Precision Assembly Stages: Upgrading from AC Induction Motors to Servos

For engineers designing high-speed automated assembly lines, the difference between a standard AC induction motor and a modern servo system often dictates the throughput of the entire machine. "The cycling performance of the servo motor is far and away better than what we can achieve with the AC motor," says Bill Nott, Application Engineer at Stelron.

Stelron specializes in designing and manufacturing precision motion systems, including the Precision Link Chassis (P-Link) and Rotary Assembly Dial (RAD) index tables. These platforms are the backbone of their customer’s automated manufacturing lines, used extensively in packaging, medical device assembly, and industrial processing. To maximize throughput in these applications, the motor driving the input shaft must provide precise control over the index and dwell cycles.
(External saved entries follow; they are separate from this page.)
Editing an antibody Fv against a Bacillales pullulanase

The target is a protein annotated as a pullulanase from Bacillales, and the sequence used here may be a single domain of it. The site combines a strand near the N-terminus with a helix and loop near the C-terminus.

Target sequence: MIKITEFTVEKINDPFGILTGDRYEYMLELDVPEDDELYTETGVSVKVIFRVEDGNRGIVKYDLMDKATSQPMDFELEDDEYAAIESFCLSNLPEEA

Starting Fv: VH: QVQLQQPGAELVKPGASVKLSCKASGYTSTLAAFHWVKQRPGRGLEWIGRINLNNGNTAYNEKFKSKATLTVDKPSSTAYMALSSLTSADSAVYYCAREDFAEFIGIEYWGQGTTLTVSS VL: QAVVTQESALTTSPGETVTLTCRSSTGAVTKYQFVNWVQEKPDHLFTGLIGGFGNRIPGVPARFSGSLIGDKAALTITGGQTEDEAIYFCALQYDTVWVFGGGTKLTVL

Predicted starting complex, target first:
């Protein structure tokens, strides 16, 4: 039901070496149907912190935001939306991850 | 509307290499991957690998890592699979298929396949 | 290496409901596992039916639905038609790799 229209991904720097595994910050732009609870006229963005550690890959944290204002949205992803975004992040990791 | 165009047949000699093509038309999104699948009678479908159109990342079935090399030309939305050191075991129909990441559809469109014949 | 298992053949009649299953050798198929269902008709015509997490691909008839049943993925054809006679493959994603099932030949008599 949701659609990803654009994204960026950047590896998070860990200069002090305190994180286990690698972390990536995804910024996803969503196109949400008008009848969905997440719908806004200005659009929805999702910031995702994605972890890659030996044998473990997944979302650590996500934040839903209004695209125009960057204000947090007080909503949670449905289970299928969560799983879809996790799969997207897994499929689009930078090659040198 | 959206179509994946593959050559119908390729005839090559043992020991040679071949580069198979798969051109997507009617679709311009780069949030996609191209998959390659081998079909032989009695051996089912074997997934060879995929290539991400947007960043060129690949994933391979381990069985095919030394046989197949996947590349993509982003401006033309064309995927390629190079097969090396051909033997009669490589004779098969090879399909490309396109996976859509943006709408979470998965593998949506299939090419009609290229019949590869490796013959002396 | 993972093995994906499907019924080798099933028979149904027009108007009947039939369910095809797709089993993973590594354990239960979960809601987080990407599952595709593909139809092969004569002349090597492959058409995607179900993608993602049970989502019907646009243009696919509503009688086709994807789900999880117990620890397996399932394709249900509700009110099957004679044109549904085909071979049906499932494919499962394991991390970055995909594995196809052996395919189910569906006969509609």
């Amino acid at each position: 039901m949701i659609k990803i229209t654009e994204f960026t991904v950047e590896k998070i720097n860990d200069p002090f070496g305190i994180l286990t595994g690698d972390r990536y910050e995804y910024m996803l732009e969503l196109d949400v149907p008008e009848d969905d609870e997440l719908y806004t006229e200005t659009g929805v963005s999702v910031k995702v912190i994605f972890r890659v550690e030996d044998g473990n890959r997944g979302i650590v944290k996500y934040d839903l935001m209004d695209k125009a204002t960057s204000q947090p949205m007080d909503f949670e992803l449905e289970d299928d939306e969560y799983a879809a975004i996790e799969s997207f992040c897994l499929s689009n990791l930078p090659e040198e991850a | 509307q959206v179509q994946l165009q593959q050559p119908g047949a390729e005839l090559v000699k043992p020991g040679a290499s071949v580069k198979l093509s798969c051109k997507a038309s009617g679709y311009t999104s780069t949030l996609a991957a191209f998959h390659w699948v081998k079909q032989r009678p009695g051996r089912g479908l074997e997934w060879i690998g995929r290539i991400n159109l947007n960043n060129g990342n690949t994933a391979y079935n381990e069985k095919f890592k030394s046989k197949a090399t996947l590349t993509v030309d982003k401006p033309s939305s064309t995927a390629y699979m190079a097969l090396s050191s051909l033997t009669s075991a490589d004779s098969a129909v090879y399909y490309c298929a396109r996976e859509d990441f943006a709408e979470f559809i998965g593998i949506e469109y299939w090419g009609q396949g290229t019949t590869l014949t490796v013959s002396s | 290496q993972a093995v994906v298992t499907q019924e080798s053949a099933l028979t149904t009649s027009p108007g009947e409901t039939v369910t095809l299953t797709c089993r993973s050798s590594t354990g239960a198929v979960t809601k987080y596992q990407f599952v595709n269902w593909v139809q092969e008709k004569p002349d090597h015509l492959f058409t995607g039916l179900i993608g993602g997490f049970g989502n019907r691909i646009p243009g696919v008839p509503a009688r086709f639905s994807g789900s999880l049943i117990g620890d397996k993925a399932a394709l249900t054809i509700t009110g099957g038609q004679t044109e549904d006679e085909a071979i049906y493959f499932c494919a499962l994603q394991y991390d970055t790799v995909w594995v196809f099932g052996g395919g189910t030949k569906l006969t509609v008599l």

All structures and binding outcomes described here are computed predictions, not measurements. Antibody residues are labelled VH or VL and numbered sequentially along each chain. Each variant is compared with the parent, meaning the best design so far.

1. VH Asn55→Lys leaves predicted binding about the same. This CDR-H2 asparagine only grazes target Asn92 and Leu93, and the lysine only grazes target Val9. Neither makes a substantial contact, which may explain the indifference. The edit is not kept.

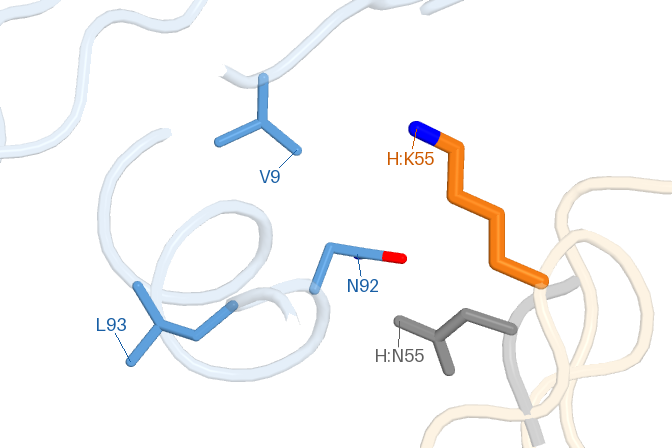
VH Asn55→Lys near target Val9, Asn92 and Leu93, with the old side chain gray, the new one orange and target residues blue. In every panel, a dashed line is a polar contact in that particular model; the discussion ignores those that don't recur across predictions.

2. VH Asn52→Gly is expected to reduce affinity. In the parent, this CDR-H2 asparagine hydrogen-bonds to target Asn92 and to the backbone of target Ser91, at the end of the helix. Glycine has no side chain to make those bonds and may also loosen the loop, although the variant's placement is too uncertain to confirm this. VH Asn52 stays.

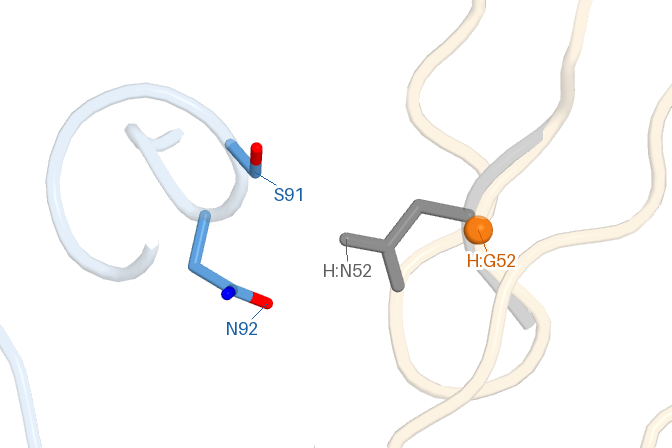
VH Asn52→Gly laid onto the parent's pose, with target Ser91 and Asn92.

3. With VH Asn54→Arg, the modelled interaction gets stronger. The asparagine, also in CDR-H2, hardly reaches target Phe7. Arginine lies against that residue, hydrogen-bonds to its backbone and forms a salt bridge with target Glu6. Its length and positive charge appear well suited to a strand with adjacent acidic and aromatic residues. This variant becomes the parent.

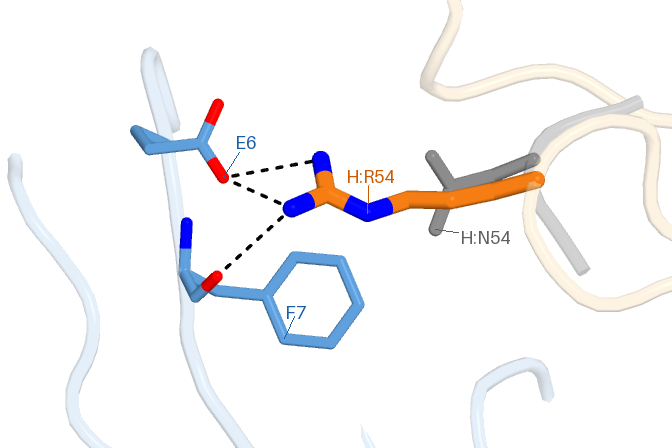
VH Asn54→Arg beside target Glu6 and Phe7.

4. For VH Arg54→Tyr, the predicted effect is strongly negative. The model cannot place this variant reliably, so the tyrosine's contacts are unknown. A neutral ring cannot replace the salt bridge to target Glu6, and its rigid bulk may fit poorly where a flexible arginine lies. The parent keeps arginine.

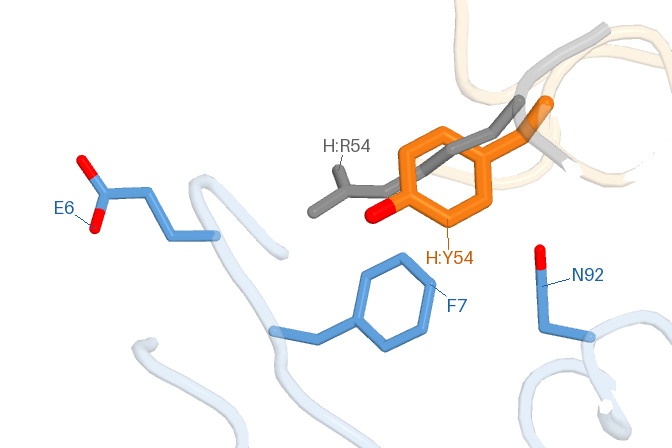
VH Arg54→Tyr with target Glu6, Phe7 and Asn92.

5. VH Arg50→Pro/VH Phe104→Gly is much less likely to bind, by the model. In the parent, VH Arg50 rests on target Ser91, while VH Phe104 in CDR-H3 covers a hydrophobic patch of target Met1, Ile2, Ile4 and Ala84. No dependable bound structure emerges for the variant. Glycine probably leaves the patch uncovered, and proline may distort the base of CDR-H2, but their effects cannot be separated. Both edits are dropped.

Historically, Stelron relied on commercial AC induction motors paired with variable frequency drives (VFDs) to power its chassis. While functional, this setup introduced complexity when precise cycling was required. Achieving a specific index-and-dwell motion profile often necessitated external feedback devices.

"With the AC setup, I have to worry about acquiring a sensor to simulate that it's [in] dwell and then stopping it," Bill explains.

By switching to Teknic’s ClearPath integrated servos, Stelron eliminated the need for these external sensors. ClearPath combines the brushless servo motor, encoder, drive, and controller into a single compact package. Because the motion profiles are handled internally by the servo's controller, the positioning is exact and repeatable without requiring a PLC to manage external sensor triggers.

"It's directly programmed into the servo move," Bill notes. This transition has allowed Stelron to offer tighter control over its conveyor indexing. The shift in performance was significant enough that one of Stelron’s customers—a major global pharmaceutical and medical device manufacturer—"lock, stock and barrel switched out all the AC inverters in lieu of Teknic NEMA56 [servo motors]."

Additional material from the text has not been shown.